* [WORK TASK]:
Show all lines from the records below in which the string "absent" is present.

* [RECORDS]:
========

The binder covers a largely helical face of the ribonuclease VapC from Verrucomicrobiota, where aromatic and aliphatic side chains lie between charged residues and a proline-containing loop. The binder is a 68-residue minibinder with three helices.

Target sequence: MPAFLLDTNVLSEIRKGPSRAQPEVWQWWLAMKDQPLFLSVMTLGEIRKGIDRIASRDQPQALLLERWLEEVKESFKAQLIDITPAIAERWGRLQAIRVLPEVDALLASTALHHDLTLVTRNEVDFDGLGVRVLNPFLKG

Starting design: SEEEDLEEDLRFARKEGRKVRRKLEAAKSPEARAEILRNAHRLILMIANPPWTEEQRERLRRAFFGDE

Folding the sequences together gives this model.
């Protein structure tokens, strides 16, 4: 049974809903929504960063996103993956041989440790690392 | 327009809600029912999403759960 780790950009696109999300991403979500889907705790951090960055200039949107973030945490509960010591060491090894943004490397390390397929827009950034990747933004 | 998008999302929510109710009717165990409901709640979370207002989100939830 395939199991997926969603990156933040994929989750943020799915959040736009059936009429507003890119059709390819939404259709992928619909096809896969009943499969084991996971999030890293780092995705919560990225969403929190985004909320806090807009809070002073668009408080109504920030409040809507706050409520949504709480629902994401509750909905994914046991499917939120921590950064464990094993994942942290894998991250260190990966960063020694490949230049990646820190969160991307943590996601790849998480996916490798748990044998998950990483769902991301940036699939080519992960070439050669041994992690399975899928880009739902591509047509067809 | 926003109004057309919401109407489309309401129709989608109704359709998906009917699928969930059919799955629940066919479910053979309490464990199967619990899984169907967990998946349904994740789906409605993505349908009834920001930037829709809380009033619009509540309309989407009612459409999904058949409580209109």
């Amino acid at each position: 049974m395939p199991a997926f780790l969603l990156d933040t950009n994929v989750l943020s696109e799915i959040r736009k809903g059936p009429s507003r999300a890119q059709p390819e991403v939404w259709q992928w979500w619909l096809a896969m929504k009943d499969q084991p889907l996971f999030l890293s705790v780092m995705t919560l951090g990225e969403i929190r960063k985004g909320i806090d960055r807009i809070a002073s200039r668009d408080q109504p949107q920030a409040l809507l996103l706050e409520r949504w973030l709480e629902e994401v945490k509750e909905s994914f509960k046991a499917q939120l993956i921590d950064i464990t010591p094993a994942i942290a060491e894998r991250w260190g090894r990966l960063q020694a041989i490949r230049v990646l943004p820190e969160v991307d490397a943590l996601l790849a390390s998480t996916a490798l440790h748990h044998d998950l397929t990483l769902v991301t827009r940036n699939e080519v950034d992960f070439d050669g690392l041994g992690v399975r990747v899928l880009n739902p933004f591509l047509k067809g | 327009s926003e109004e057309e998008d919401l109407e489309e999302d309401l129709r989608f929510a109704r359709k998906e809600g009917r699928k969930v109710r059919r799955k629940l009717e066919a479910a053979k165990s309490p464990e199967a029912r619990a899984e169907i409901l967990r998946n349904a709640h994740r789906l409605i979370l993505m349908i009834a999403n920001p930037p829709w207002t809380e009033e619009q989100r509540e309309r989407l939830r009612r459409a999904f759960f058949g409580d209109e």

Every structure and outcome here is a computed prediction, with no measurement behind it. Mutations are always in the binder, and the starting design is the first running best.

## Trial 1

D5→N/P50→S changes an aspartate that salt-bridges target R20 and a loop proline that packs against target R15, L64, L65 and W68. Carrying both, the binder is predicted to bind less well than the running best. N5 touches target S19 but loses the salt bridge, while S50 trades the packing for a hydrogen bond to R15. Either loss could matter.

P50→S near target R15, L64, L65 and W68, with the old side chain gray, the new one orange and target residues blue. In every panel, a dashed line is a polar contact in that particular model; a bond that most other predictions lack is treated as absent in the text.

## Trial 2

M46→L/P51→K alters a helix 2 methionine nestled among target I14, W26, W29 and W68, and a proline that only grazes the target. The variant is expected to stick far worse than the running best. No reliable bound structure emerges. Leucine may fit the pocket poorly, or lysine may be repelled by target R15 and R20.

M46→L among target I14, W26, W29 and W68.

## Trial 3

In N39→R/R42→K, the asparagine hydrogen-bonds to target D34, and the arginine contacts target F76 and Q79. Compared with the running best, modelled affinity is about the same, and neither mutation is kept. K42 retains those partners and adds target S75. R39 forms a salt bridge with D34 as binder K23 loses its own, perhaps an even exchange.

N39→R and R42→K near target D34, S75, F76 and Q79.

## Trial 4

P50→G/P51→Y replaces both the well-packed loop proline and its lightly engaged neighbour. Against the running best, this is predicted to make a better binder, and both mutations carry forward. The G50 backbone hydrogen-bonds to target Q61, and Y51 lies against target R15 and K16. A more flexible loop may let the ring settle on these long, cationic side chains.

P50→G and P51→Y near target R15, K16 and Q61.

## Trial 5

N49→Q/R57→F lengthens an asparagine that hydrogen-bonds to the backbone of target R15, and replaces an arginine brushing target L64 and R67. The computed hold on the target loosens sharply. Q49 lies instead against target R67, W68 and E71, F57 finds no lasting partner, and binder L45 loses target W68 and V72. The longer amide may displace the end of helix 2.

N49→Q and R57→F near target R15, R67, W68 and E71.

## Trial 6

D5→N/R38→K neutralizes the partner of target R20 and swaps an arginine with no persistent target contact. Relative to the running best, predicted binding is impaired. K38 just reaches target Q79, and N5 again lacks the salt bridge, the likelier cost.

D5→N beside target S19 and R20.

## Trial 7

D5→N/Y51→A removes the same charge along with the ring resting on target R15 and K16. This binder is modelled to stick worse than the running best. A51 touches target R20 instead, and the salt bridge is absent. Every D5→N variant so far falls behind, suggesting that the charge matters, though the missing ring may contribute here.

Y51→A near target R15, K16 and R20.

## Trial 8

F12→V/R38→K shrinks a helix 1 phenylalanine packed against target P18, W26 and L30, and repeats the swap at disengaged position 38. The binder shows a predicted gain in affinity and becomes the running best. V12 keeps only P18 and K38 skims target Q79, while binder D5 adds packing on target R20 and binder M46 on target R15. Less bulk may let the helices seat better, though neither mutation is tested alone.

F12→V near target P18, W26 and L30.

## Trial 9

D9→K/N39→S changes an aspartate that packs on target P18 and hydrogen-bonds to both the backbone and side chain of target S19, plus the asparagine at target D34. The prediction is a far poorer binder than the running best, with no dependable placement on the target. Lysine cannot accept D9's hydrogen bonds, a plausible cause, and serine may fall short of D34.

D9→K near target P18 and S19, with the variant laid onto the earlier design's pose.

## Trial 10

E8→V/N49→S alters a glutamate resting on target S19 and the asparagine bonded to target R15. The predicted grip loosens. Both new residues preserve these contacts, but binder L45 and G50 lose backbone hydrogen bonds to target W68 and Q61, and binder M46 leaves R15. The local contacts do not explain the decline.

========

* [ANSWER BOX]:
P50→S near target R15, L64, L65 and W68, with the old side chain gray, the new one orange and target residues blue. In every panel, a dashed line is a polar contact in that particular model; a bond that most other predictions lack is treated as absent in the text.
D5→N/Y51→A removes the same charge along with the ring resting on target R15 and K16. This binder is modelled to stick worse than the running best. A51 touches target R20 instead, and the salt bridge is absent. Every D5→N variant so far falls behind, suggesting that the charge matters, though the missing ring may contribute here.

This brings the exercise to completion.